### ASSIGNED TASK
Every line below that holds the word "isoleucine" must be listed.

### SOURCE MATERIAL
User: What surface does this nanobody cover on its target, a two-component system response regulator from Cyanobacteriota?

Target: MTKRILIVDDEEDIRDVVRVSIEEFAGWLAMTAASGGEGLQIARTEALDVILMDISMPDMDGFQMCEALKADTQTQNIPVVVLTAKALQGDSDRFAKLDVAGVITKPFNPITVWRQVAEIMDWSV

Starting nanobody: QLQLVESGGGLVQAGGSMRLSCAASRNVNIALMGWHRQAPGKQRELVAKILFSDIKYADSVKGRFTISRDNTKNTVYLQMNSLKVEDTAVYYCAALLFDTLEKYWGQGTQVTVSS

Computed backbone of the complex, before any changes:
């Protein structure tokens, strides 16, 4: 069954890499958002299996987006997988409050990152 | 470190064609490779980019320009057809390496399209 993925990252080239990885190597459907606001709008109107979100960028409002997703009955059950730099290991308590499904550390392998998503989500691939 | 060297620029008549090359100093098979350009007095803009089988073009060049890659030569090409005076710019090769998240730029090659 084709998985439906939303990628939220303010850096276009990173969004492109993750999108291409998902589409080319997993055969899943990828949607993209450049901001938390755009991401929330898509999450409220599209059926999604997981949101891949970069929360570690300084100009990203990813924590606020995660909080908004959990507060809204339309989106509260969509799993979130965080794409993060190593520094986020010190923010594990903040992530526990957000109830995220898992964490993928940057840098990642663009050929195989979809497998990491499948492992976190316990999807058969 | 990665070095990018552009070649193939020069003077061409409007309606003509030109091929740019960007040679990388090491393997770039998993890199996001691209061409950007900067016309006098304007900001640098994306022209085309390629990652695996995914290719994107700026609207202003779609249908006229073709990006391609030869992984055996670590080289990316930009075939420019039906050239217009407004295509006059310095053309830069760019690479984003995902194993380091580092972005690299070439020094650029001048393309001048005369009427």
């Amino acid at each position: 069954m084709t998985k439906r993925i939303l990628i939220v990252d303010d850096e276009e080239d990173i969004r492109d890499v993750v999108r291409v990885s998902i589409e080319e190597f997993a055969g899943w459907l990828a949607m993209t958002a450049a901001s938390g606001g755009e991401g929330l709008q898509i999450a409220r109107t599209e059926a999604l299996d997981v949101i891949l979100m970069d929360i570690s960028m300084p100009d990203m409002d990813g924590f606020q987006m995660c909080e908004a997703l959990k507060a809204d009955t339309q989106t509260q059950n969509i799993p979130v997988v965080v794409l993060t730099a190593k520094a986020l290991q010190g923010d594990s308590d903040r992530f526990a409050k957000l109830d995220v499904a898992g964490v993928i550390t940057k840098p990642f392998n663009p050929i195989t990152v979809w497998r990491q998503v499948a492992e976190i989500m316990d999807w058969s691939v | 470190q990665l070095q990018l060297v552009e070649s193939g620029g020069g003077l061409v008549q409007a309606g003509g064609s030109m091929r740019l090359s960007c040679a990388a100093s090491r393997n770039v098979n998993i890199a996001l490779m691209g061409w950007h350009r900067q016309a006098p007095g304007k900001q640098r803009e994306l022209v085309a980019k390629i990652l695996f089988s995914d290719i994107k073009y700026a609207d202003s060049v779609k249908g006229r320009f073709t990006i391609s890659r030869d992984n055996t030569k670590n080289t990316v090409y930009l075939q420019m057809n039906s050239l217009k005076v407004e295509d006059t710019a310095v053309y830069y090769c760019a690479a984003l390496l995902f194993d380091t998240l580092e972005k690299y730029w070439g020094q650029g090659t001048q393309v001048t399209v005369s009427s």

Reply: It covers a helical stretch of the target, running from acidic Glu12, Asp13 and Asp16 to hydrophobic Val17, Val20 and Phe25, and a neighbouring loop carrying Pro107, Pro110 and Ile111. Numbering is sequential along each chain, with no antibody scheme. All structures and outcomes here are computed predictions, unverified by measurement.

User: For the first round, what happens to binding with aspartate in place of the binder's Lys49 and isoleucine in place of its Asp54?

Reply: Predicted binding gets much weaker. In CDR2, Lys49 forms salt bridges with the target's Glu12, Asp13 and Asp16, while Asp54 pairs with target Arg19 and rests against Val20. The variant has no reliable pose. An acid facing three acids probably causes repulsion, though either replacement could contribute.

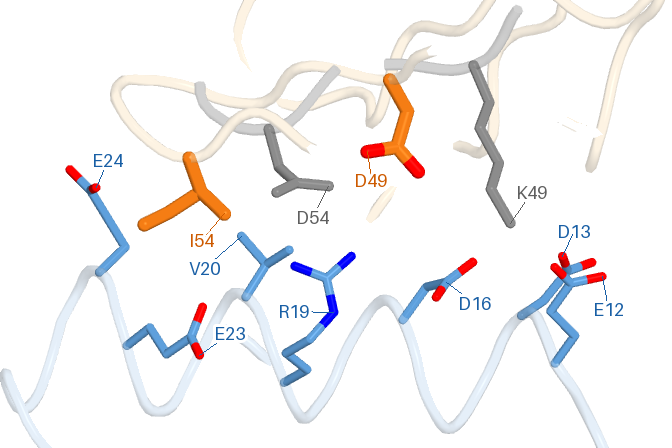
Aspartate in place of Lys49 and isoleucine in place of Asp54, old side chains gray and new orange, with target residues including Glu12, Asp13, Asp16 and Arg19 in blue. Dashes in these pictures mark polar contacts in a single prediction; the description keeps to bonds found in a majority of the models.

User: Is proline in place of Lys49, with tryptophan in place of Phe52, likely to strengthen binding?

---

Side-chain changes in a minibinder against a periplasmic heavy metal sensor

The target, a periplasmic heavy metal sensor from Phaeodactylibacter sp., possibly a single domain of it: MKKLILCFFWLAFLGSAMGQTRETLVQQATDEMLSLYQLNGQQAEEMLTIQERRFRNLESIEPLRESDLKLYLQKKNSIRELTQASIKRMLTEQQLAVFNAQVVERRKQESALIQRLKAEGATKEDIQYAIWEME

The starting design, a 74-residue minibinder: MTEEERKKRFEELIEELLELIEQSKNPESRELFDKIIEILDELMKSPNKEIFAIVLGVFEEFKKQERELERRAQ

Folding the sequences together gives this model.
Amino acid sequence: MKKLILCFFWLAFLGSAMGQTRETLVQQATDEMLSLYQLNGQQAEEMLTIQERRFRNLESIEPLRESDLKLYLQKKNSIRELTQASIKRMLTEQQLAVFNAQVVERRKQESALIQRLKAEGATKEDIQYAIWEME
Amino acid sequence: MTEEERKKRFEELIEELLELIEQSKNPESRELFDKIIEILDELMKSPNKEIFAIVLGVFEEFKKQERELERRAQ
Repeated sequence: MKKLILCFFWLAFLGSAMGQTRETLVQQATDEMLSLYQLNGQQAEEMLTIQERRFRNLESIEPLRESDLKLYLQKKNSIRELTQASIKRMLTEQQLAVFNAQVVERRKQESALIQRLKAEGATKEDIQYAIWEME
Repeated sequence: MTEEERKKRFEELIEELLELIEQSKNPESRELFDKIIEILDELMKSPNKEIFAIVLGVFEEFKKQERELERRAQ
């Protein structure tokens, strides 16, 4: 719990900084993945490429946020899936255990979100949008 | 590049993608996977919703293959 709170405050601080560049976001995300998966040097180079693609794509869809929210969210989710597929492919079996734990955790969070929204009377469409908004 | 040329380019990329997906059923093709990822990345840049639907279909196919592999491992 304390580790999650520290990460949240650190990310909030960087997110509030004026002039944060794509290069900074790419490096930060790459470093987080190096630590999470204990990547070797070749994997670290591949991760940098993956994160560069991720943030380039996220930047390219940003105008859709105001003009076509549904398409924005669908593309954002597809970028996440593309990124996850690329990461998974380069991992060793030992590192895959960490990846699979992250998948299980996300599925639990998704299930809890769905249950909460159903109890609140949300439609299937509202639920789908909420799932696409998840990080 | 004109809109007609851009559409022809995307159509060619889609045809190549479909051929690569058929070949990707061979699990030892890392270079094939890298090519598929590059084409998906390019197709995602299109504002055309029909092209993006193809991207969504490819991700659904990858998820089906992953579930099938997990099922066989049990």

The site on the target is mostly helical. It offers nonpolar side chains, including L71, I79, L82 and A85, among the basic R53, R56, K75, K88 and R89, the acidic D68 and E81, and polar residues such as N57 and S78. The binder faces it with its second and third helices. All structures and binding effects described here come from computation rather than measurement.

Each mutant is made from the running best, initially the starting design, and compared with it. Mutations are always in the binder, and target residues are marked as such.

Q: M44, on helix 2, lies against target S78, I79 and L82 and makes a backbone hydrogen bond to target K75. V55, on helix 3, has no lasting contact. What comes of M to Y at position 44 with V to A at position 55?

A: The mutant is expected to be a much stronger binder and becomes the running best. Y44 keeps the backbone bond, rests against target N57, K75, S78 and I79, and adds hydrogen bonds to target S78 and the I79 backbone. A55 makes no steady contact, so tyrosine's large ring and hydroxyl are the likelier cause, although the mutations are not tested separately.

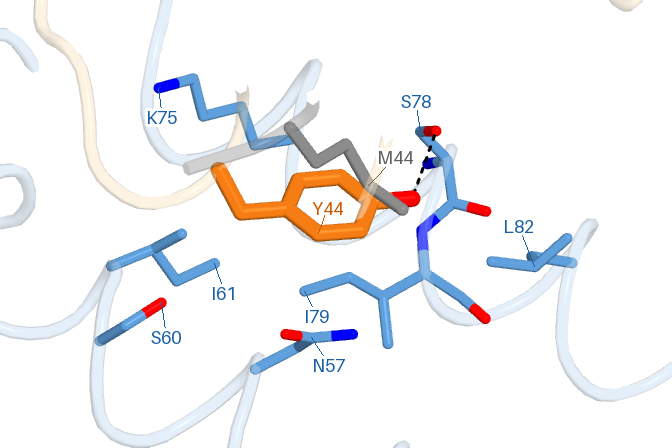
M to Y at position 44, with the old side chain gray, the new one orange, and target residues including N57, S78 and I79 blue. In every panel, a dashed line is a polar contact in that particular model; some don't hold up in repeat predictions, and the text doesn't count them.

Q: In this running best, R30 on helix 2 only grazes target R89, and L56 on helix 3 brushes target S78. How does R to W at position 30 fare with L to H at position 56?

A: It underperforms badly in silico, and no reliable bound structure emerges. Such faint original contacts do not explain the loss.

### EXERCISE SOLUTION
User: For the first round, what happens to binding with aspartate in place of the binder's Lys49 and isoleucine in place of its Asp54?
Aspartate in place of Lys49 and isoleucine in place of Asp54, old side chains gray and new orange, with target residues including Glu12, Asp13, Asp16 and Arg19 in blue. Dashes in these pictures mark polar contacts in a single prediction; the description keeps to bonds found in a majority of the models.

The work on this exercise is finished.